SEYMOUR, Ind. — Seymour Democrat Trish Whitcomb announced her candidacy Thursday for Indiana’s House District 69 seat, challenging Republican incumbent Rep. Jim Lucas, who earlier this summer pleaded guilty to driving while intoxicated and leaving the scene of a crash.
Whitcomb champions her long history of work in Indiana politics in various capacities, including as the president of the Indiana Federation of Democratic Women, and as the campaign manager in 2012 for the former state superintendent of public instruction, Glenda Ritz.
She has also worked as the executive director of the Indiana Retired Teachers Association. Although she planned to run for the chair of Indiana’s Democratic Party in 2021, she withdrew her bid when her son died. Whitcomb graduated from Seymour High School and earned a degree in education from Butler University.
At a Thursday evening rally in Seymour, Whitcomb told supporters that many of the issues currently facing Indiana are the result of what she calls “limestone fever.”
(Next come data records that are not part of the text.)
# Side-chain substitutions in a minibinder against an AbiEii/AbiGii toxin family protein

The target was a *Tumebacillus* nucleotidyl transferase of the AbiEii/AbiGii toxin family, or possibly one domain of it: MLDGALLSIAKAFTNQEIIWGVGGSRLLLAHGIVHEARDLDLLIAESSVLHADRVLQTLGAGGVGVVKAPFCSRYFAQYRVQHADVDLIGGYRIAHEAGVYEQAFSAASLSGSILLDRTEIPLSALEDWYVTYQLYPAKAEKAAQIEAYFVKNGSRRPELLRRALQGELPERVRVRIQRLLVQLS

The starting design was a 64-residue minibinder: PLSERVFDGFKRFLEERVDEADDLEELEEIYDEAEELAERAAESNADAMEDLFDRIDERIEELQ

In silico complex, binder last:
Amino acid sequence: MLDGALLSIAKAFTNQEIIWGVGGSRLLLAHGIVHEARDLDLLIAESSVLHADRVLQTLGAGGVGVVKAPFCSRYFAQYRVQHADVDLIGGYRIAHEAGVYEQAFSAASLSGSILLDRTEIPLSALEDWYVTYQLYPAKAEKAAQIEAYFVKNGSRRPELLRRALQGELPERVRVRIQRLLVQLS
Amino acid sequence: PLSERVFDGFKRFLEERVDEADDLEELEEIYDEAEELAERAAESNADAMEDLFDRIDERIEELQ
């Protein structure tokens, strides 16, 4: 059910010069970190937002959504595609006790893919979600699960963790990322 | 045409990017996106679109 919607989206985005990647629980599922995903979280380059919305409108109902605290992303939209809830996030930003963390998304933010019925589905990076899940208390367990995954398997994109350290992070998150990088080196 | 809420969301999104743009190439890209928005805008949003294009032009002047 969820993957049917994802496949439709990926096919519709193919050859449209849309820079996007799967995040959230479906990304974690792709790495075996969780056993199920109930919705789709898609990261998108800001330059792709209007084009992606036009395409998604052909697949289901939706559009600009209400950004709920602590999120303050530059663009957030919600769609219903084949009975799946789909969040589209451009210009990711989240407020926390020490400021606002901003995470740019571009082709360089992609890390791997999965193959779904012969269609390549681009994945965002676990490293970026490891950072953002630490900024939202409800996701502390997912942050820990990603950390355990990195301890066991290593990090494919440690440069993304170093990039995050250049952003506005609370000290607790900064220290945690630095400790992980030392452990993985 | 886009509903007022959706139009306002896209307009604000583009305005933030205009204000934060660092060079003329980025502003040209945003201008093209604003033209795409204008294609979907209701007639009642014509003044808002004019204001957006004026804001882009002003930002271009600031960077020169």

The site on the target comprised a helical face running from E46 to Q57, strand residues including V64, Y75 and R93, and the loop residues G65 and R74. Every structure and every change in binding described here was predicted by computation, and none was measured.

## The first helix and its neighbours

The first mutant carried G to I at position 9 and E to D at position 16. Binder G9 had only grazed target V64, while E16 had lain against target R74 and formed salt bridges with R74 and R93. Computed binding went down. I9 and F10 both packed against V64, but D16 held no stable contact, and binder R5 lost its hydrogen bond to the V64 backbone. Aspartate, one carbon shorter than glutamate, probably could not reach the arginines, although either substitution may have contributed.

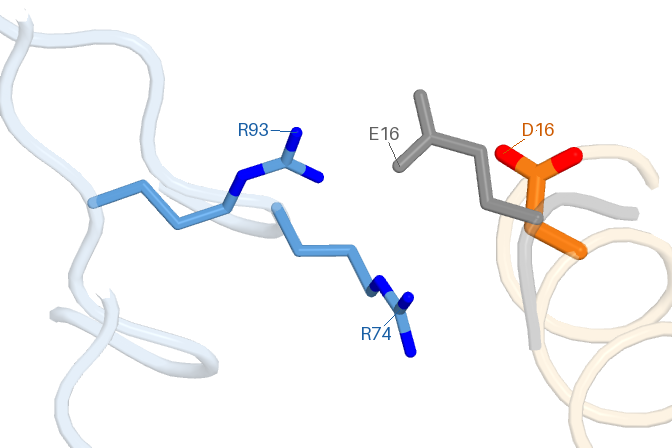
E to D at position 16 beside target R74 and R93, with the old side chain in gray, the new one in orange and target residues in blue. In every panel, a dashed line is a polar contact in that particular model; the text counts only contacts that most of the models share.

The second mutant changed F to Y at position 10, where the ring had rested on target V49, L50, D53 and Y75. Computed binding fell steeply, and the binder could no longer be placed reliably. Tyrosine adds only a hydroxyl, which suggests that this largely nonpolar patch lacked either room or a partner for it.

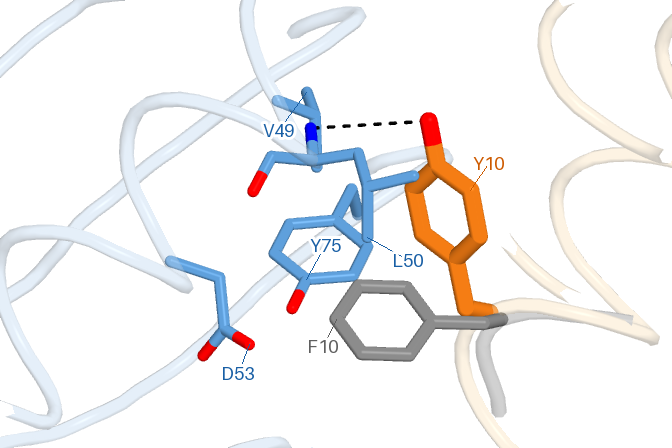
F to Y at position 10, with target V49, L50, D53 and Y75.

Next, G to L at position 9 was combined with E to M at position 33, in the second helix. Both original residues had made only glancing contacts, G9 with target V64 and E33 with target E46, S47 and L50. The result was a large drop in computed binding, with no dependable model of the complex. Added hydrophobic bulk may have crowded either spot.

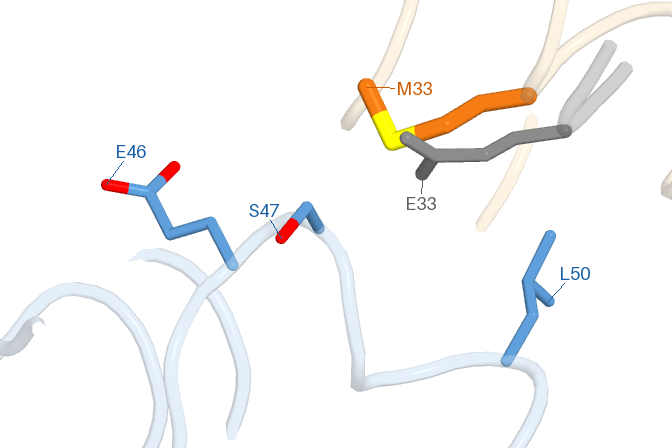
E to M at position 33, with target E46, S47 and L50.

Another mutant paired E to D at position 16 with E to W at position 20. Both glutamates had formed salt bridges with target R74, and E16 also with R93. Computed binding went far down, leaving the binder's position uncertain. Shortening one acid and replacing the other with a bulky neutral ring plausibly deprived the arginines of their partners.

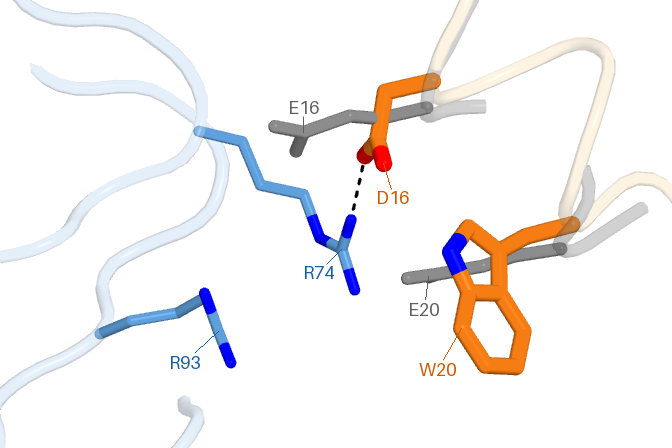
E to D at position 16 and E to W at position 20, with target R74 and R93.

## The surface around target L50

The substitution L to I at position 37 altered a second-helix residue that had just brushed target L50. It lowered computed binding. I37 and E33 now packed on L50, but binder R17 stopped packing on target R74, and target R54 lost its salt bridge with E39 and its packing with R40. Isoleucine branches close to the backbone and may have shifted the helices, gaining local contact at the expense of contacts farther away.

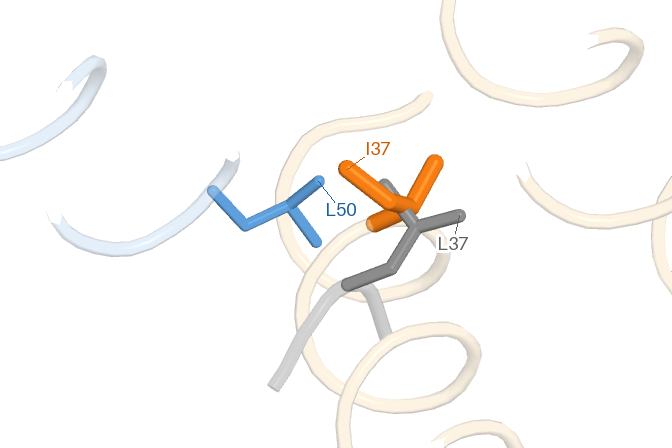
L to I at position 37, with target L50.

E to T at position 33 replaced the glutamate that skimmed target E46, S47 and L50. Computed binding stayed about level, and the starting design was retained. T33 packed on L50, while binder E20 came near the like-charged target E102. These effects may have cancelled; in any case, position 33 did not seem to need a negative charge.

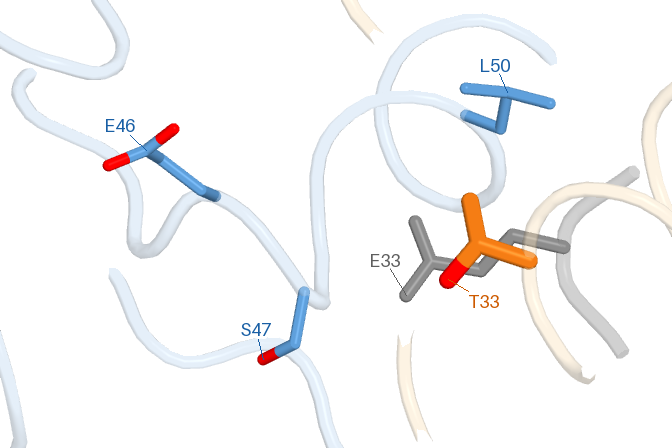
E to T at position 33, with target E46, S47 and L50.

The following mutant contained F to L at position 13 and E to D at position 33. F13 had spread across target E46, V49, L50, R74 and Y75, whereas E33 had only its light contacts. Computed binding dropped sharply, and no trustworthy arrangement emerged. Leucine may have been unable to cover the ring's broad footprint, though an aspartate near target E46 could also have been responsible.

“It is what happens to some legislators and officeholders when they enter the Statehouse, which is made of Indiana limestone,” Whitcomb said. “They forget the constituents who elected them. They believe their constituents are the lobbyists, the other legislators, and the big-monied interests that want special laws to make outrageous profits and pay little-to-no taxes. This is not public service — it is self-service — and it must change.”
Whitcomb is the daughter of Edgar D. Whitcomb, who served as Indiana’s governor from 1969 to 1973. Her father was a Republican. But Trish will run as a Democrat for the House seat.